= Beginning of Section =
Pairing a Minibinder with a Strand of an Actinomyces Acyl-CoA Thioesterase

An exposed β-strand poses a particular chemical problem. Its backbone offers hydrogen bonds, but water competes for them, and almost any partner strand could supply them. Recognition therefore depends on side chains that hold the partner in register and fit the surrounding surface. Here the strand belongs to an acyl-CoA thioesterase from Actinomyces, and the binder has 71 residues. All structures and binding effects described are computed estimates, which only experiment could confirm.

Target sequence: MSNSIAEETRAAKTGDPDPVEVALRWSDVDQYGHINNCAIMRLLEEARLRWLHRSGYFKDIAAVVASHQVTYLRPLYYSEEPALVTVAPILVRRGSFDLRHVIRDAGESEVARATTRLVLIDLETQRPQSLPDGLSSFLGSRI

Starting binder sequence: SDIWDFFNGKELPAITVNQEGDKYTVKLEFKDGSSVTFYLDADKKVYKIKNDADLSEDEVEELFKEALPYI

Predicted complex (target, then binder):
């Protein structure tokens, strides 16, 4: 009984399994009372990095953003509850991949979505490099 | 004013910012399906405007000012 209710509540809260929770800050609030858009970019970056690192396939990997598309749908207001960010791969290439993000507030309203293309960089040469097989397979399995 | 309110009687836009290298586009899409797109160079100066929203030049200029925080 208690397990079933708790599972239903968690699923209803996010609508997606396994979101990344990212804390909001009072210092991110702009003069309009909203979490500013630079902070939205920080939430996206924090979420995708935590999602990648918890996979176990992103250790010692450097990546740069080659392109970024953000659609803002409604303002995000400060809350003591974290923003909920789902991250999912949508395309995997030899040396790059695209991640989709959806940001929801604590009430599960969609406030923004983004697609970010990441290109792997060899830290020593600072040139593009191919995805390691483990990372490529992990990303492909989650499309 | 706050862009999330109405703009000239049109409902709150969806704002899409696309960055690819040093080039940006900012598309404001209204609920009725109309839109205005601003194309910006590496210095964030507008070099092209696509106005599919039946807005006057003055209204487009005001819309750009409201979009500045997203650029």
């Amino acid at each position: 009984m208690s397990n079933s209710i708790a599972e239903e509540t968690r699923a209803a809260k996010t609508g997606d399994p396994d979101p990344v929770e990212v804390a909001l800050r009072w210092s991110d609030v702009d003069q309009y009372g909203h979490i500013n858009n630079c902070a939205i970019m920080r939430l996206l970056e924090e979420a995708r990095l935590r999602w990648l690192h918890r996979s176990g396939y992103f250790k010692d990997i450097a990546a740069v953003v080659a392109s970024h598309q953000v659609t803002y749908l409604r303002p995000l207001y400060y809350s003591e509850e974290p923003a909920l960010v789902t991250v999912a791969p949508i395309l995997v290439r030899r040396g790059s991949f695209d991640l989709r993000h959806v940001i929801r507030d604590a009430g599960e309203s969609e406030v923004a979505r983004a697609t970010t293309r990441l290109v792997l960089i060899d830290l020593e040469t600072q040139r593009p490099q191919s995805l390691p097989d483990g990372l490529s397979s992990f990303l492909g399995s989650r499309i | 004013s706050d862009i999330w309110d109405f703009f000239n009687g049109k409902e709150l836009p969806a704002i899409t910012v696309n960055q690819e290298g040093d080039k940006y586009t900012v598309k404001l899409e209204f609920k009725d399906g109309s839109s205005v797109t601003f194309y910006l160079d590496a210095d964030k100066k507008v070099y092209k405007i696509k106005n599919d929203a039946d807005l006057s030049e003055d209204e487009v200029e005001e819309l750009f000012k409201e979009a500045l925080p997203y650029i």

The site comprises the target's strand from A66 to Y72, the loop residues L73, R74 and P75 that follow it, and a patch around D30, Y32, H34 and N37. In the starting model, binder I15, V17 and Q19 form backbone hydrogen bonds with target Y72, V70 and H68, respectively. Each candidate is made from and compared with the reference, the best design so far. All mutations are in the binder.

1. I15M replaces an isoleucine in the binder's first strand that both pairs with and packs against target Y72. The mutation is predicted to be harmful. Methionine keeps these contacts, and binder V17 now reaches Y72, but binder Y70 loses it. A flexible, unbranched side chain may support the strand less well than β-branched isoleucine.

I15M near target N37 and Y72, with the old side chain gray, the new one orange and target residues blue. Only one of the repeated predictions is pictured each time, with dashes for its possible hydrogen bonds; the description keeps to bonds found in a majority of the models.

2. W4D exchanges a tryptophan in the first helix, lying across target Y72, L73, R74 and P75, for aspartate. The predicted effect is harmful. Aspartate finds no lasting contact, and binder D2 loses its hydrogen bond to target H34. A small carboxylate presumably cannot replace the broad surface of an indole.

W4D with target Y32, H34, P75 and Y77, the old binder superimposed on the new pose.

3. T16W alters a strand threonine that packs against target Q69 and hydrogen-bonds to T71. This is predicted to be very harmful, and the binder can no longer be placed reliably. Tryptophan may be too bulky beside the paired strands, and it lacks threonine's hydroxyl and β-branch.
= End of Section =
# [Exercise instructions]
What is needed is an exact copy of the entries from their first line down to the line with "Predicted complex (target, then", that line included, and nothing beyond it.

# [Worked solution]
Pairing a Minibinder with a Strand of an Actinomyces Acyl-CoA Thioesterase

An exposed β-strand poses a particular chemical problem. Its backbone offers hydrogen bonds, but water competes for them, and almost any partner strand could supply them. Recognition therefore depends on side chains that hold the partner in register and fit the surrounding surface. Here the strand belongs to an acyl-CoA thioesterase from Actinomyces, and the binder has 71 residues. All structures and binding effects described are computed estimates, which only experiment could confirm.

Target sequence: MSNSIAEETRAAKTGDPDPVEVALRWSDVDQYGHINNCAIMRLLEEARLRWLHRSGYFKDIAAVVASHQVTYLRPLYYSEEPALVTVAPILVRRGSFDLRHVIRDAGESEVARATTRLVLIDLETQRPQSLPDGLSSFLGSRI

Starting binder sequence: SDIWDFFNGKELPAITVNQEGDKYTVKLEFKDGSSVTFYLDADKKVYKIKNDADLSEDEVEELFKEALPYI

Predicted complex (target, then binder):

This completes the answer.